In 2006 Larry and Hannah Overton fell in love with a little boy at their church. His name was Andrew.  Andrew was a foster child that the Overtons felt a great desire to provide a home for and to "become his forever family." He would be their sixth child, an addition to their five biological children.  

A few short months later tragedy struck and their world was turned upside down.  Andrew went home to be with Jesus when he passed away from a rare medical condition called Hypernatremia. This condition caused very high, fatal levels of sodium in his body.  This sorrowful tragedy was compounded when Larry and Hannah were accused and charged in Andrews death.  

On September 7, 2007 Hannah was convicted of capital murder and sent to a maximum security prison for life without the possibility of parole for a crime she didn't commit. This would leave Larry at home to care for their other 5 children. During Hannah's time in prison God not only held her and her family in His hands but also used this trial in mighty ways.  After seven years of imprisonment, Hannah was exonerated and all charges were dropped on April 8th, 2015. On May 10th, 2017, Hannah was declared actually innocent! During this span, many have come to the Lord and the ministry is continually growing. 

Although Hannah is home with her family, Hebrews 13:3 reminds her to "remember those in prison as if you were there with them." The Overton's heart is to share their story, encourage those facing times of sorrow, and to always trust that God is faithful to lead them every step of the way. They will continue to minister to those behind the gates and remind the church that this charge is not only for those who have been there like Hannah, but for all believers!

Texas Appleseed

Texas Appleseed is a public interest justice center. Our nonprofit works to change unjust laws and policies that prevent Texans from realizing their full potential. We anchor a dynamic network of pro bono partners and collaborators to develop and advocate for innovative and practical solutions to complex issues. Texas Appleseed also conducts data-driven research that uncovers inequity in laws and policies and identifies solutions for lasting, concrete change. The many issues on which we work are united by the goal of greater justice. When justice is beyond reach, Texas Appleseed provides the ladder.

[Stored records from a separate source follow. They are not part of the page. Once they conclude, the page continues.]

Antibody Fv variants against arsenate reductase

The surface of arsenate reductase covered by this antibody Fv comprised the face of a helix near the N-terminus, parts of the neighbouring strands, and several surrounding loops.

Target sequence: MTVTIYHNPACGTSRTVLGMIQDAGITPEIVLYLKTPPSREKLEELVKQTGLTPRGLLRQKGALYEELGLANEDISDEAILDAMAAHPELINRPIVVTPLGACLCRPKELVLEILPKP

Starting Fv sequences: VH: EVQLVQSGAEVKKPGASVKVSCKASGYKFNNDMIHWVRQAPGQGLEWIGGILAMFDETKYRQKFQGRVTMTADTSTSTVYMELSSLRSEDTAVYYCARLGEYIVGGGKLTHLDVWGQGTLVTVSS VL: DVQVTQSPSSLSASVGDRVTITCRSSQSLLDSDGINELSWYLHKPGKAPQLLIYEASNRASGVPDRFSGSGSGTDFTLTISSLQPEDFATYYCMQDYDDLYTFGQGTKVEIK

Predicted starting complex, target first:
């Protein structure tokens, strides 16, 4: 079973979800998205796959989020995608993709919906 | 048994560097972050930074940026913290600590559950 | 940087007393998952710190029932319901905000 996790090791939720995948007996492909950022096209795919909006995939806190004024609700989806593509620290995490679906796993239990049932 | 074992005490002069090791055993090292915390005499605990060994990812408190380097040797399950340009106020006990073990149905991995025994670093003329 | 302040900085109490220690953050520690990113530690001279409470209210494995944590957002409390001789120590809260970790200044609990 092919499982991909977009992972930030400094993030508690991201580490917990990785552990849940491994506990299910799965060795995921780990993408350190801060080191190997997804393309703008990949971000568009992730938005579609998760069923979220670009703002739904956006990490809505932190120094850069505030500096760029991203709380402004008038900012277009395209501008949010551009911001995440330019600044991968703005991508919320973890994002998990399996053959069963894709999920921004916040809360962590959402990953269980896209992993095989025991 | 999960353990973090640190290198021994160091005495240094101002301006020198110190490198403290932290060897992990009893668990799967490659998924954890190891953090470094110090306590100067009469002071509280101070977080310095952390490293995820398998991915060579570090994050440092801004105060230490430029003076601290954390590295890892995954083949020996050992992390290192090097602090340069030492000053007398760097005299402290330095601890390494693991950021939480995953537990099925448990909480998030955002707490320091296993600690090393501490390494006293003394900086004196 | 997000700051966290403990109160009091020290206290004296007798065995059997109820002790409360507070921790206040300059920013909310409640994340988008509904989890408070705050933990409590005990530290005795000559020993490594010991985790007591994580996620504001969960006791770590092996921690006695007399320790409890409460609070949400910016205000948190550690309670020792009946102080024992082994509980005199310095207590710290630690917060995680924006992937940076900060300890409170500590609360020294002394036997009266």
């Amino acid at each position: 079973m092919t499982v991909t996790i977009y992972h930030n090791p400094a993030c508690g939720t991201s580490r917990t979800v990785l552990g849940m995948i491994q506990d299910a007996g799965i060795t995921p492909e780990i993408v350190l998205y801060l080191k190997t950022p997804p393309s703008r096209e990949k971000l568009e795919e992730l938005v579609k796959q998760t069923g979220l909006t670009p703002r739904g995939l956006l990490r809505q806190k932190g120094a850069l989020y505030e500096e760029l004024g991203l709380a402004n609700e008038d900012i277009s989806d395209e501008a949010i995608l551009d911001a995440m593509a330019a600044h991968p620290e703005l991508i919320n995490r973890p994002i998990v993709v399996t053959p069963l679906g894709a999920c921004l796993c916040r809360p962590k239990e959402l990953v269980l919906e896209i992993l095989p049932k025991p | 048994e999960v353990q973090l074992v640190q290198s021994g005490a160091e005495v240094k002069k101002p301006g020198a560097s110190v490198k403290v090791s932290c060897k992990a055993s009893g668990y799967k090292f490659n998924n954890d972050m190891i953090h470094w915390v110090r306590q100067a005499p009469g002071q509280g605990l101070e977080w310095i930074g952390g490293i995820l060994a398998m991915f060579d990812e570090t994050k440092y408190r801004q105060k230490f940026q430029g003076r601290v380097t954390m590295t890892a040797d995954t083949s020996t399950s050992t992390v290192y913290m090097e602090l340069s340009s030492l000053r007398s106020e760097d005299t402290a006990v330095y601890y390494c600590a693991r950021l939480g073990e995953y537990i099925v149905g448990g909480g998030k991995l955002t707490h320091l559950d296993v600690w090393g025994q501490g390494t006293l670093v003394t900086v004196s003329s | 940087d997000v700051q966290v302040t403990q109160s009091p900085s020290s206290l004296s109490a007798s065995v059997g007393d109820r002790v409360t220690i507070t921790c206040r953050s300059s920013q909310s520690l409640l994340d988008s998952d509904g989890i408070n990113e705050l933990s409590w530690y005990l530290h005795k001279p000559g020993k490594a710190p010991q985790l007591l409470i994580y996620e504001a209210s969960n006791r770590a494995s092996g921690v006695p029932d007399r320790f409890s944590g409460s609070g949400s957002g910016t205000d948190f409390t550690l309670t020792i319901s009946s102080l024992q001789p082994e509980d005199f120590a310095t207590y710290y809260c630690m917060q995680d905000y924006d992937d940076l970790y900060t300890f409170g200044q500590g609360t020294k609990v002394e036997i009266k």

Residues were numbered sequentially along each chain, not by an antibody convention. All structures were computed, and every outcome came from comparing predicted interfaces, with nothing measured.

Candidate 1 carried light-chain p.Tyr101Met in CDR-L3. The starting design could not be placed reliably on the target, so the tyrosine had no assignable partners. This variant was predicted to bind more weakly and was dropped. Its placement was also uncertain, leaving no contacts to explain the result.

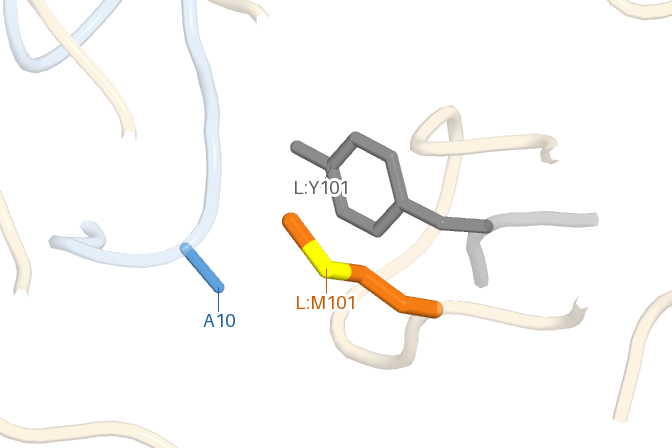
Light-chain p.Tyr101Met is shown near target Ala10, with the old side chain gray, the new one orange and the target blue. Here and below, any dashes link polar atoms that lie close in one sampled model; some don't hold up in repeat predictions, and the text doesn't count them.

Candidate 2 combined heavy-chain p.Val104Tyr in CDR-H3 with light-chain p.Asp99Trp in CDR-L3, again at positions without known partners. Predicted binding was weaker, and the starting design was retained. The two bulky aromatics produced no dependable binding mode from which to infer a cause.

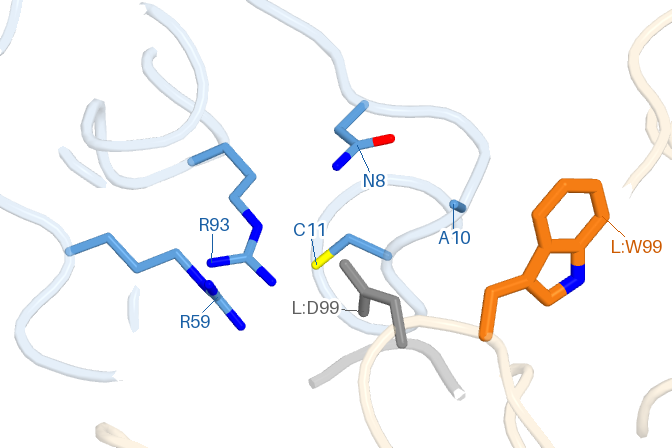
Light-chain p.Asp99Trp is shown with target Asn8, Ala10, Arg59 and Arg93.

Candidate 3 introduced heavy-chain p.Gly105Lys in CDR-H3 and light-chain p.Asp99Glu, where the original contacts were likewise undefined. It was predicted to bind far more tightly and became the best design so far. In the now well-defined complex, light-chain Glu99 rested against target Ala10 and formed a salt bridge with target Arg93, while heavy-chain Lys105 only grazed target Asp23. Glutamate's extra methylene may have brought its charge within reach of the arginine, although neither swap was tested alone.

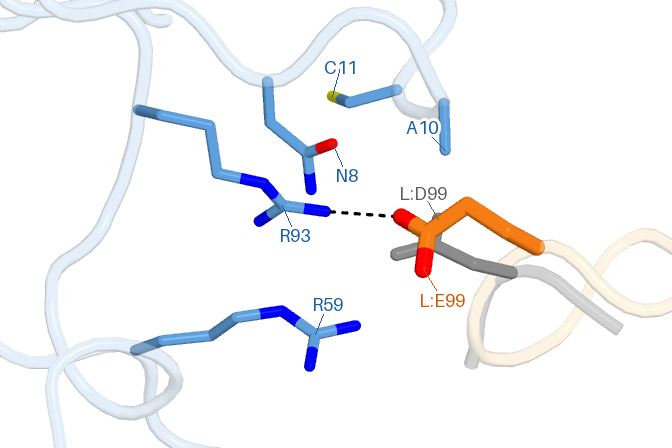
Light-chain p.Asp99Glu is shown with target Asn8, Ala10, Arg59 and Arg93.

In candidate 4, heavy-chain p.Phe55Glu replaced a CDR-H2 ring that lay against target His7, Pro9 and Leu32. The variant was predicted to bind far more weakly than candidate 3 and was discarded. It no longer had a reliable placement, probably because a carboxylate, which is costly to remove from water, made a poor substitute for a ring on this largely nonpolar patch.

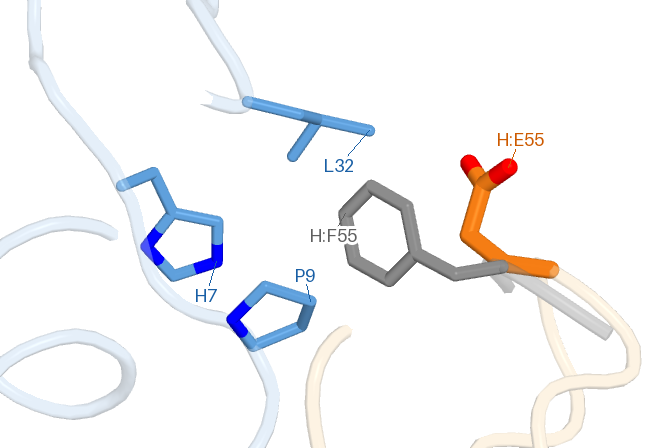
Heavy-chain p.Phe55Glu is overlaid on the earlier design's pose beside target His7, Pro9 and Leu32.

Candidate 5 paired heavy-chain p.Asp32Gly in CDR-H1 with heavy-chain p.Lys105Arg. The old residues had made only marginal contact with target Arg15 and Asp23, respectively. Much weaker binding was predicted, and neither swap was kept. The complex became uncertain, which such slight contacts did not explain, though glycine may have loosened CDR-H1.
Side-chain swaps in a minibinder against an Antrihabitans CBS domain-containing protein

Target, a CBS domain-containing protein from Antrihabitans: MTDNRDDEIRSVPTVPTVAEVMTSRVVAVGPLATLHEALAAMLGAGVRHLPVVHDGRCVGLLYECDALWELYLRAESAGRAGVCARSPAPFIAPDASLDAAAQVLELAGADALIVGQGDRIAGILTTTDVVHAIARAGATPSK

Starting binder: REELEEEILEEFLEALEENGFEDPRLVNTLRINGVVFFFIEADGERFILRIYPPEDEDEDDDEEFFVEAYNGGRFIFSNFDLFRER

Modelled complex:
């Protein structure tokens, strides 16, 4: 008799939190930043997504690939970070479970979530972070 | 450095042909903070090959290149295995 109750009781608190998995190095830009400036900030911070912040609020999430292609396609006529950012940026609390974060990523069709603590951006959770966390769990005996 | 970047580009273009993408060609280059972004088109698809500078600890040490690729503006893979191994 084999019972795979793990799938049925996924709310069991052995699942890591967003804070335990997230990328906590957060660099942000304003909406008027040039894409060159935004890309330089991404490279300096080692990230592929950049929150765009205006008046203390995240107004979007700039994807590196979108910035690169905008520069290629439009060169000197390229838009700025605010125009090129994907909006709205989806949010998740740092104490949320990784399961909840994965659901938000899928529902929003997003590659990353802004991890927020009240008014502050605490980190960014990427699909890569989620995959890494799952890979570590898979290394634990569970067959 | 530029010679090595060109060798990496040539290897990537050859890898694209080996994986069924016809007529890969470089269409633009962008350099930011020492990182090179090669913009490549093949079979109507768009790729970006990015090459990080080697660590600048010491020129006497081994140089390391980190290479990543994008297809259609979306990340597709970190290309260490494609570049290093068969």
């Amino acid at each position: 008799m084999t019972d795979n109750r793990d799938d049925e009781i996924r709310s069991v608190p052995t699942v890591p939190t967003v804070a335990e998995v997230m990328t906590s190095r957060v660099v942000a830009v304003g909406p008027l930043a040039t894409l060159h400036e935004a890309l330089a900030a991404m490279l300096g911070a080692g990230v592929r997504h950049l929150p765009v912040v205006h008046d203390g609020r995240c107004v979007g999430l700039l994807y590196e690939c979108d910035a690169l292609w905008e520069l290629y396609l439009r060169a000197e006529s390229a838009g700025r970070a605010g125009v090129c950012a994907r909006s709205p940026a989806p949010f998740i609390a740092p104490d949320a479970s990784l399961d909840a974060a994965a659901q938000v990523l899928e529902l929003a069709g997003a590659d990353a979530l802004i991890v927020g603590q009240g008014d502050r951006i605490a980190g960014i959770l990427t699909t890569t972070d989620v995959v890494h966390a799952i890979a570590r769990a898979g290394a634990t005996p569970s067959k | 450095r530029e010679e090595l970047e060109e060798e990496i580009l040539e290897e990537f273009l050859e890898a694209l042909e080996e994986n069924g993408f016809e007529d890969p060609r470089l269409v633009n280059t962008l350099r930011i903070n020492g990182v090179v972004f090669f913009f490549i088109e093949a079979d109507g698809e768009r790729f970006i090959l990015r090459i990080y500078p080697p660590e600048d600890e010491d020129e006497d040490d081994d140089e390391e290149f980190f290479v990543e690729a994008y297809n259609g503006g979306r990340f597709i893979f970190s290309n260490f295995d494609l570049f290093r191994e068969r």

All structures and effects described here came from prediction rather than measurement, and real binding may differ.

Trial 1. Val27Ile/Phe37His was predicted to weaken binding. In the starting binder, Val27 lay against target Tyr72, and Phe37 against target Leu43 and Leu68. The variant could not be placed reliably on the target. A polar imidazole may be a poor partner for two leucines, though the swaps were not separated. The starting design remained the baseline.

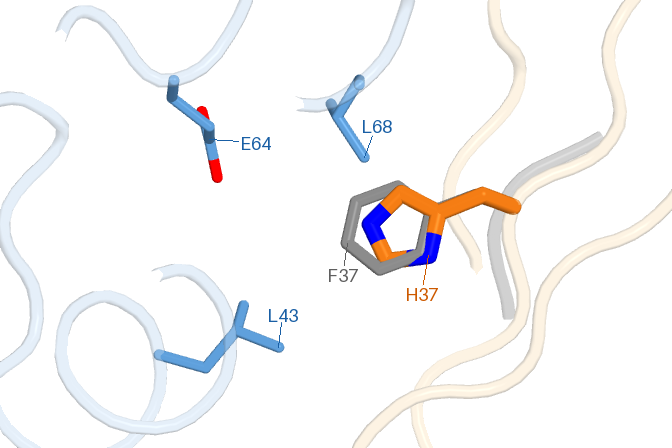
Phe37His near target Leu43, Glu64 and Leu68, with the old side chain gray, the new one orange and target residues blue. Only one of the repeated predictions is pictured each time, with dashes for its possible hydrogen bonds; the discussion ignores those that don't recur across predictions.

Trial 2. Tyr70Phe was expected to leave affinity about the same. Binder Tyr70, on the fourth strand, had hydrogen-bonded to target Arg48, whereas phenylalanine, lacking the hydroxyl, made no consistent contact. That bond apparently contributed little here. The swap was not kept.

Texas Appleseed promotes social and economic justice for all Texans by leveraging the skills and resources of volunteer lawyers and other professionals to identify practical solutions to difficult, systemic problems.

Truth Be Told

With headquarters in Austin, the mission of Truth Be Told is to provide transformational programs through self-discovery for women who are or who have been incarcerated, resulting in increased self-worth, accountability, and positive contributions to society.

Their prison and jail on-site programs provide for personal and spiritual growth and healing from past trauma through truth-telling in safe environments.

Truth Be Told envisions a society where all justice system-involved women are restored to integrity, thereby breaking the cycle of incarceration.